The client wants to promote Israeli as a tourist destination. The madmen have difficulty brainstorming about a place that they associated with Jews, Arabs, and guns. I think one of them says that Bermuda is nearby -- zzt, wrong, Bermuda is in the Atlantic ocean, nowhere near Israel.
I have a note here that says "Roger's wife Mona and troubled daughter Margaret." I don't recall what this is in reference to. It might have been when they showed up at the office and there was some talk of getting Margaret a haircut; Joan charmingly told Mona she'd recommend a good stylist.
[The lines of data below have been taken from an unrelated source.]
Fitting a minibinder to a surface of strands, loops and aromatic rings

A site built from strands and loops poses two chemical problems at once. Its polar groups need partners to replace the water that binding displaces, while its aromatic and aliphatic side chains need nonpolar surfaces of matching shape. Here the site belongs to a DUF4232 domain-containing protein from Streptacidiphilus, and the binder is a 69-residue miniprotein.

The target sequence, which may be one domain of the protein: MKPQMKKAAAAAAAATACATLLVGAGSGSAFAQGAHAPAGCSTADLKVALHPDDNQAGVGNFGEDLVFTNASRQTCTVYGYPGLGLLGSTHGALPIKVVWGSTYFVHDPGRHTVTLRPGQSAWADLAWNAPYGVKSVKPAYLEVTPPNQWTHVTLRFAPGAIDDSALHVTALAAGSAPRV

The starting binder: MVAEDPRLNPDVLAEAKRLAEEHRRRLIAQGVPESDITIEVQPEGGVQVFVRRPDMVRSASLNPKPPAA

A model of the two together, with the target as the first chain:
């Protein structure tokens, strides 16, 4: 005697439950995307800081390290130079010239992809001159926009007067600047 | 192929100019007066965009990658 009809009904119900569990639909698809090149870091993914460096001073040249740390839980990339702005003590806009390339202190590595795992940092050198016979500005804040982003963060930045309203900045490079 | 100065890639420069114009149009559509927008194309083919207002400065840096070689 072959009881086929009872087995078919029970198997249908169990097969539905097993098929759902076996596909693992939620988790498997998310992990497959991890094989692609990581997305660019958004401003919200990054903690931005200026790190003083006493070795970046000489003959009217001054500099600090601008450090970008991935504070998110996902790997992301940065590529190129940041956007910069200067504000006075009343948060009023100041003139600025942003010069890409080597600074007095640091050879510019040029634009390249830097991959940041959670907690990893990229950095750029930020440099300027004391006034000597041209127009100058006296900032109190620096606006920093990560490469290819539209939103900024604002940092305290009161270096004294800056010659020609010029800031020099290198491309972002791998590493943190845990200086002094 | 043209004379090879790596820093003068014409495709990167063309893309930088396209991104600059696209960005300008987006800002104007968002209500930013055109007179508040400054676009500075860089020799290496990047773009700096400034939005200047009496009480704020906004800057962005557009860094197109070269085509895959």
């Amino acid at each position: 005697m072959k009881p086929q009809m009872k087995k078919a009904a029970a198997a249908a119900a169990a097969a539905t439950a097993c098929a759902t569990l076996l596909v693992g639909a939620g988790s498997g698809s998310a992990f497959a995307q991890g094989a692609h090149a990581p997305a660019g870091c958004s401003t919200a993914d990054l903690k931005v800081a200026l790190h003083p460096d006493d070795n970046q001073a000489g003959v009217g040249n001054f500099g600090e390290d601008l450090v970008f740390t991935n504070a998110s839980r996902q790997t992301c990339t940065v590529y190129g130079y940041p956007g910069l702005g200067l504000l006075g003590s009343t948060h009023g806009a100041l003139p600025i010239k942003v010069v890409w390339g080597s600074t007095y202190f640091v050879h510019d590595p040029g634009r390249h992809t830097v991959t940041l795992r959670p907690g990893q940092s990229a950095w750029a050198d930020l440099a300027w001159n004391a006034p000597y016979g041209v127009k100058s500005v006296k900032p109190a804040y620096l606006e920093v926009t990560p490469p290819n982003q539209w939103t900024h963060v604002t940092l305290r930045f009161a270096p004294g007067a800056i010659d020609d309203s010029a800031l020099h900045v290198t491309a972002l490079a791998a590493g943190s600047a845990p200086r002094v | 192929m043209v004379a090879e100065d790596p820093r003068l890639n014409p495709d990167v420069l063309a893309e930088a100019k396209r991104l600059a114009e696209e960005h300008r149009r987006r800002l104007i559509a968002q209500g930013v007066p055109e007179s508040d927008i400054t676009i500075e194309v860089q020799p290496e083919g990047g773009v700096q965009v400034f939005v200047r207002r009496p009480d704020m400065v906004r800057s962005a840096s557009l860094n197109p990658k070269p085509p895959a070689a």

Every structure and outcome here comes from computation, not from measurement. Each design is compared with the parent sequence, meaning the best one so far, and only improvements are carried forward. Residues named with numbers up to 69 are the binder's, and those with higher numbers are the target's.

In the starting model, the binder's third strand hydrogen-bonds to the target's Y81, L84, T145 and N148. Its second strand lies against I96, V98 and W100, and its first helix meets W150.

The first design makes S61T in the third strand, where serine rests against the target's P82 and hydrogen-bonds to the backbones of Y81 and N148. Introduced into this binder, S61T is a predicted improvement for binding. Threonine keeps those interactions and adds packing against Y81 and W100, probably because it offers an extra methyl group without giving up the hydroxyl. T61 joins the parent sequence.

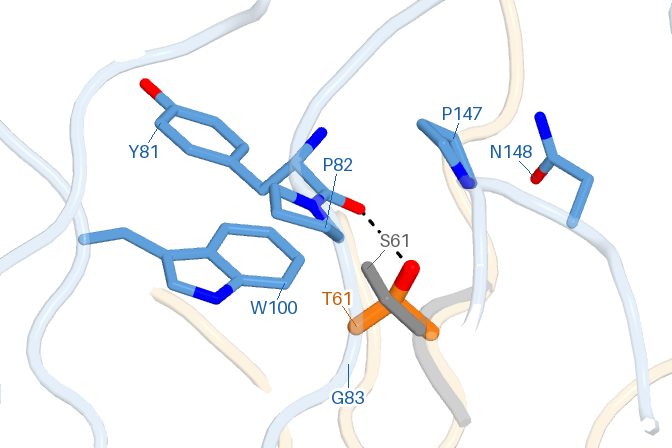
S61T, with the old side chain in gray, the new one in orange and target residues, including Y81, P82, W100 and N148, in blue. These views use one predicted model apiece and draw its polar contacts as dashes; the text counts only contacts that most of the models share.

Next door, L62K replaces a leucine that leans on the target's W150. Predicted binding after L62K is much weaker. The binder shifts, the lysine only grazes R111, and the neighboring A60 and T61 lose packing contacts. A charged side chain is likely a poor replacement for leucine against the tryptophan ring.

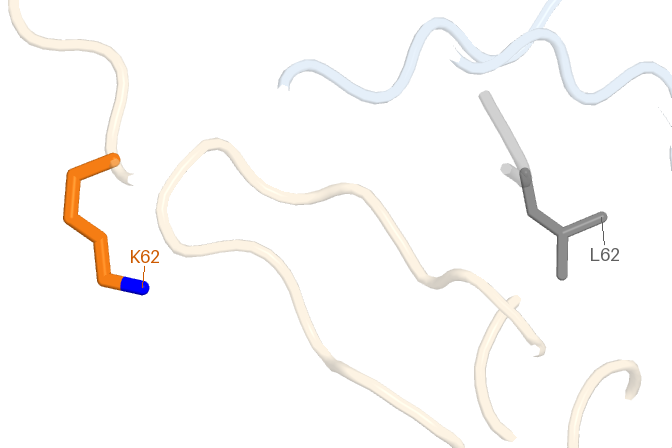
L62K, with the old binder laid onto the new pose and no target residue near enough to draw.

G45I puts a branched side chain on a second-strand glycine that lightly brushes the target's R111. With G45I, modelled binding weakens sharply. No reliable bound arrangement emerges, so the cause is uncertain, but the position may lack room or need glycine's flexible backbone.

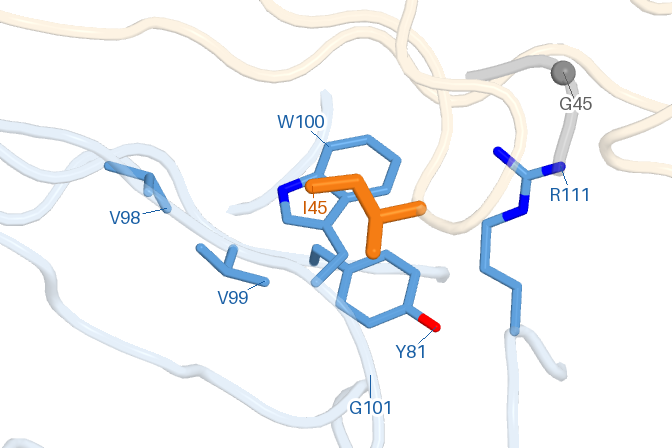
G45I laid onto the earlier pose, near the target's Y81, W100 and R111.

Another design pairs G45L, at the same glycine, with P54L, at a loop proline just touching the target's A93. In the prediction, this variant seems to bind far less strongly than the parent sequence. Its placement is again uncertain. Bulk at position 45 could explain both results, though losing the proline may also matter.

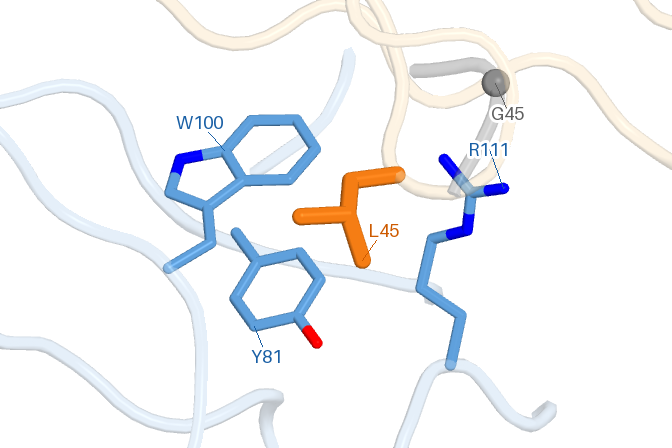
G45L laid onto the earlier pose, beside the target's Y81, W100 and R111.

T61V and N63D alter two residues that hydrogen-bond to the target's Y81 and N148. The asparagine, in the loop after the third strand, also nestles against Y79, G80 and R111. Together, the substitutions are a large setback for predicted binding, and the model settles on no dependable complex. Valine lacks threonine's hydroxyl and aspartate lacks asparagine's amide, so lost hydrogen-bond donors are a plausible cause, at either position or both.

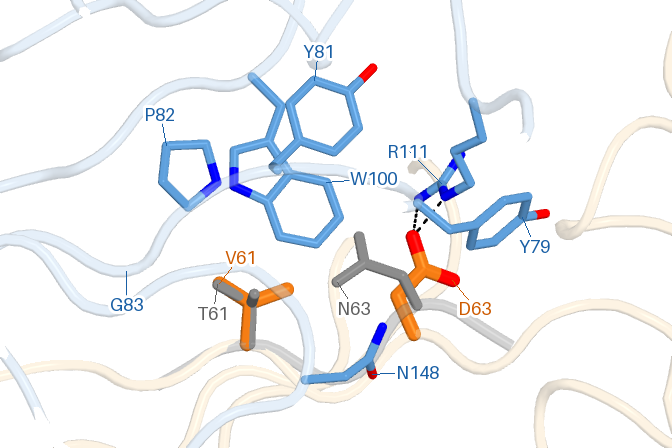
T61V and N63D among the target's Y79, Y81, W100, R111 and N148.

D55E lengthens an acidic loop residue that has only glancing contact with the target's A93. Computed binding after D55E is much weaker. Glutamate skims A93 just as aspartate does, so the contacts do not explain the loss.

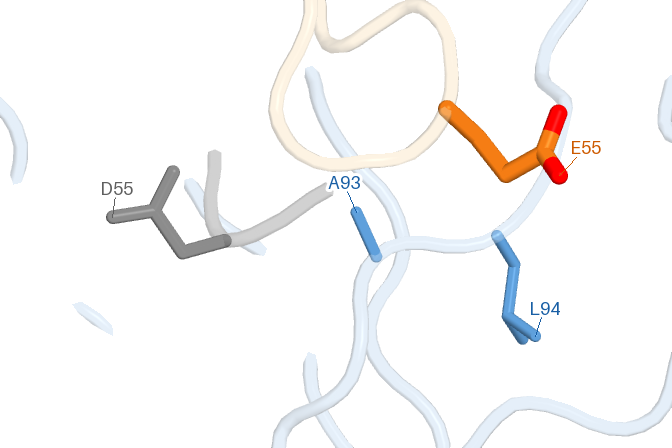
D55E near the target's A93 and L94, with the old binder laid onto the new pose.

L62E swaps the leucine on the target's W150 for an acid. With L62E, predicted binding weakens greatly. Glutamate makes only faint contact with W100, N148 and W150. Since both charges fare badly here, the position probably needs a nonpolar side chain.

Roger and Joan meet somewhere for a tryst. They've been having an affair for a year. Roger wants to "keep" her, but even one week is too long Joan. She says she and her roommate Carol have bigger plans with boyfriends. Roger thinks Joan should get a bird to keep her company instead. Joan jokes that the '61 models are coming out soon, and they have bigger fins; her flippant tone hides a not-too-subtle sadness.
The madmen are still brainstorming Israel. There's a Paul Newman movie out called Exodus. One of them jokes about enjoying danger. Don reminds them to leave religion out of it. Paul thinks the place is "too communist." The movie makes them think of women with guns. Sal says to change it to women and diamonds.
Don calls Rachel to ask her to lunch. A male secretary answers.
At home, Betty tells Don her first kiss was with a Jewish boy. The other girls were jealous. It's incredibly hot; she asks Don to get an air conditioner.
A new client, Belle Jolie, sells lipstick. The men don't understand about lipstick, so they recruit "morons" from the secretarial pool to do a focus group. The madmen watch the women through one-way glass as they try on questions and answer apparently intimidating, complicated questions about lipstick, such as how many lipsticks do they buy in a year. Joan, who is wearing a bright red dress, gives the men a show by sticking her butt out them in the mirrored window.
At lunch, Rachel is amused by Don's mention of the "Exodus" movie. "Don't cross the Israelis," she advises Don. She is annoyed by his ignorance and presumption. Israel is more an idea than a place, she tells him. Utopia means both "a good place" and "a place that can never be."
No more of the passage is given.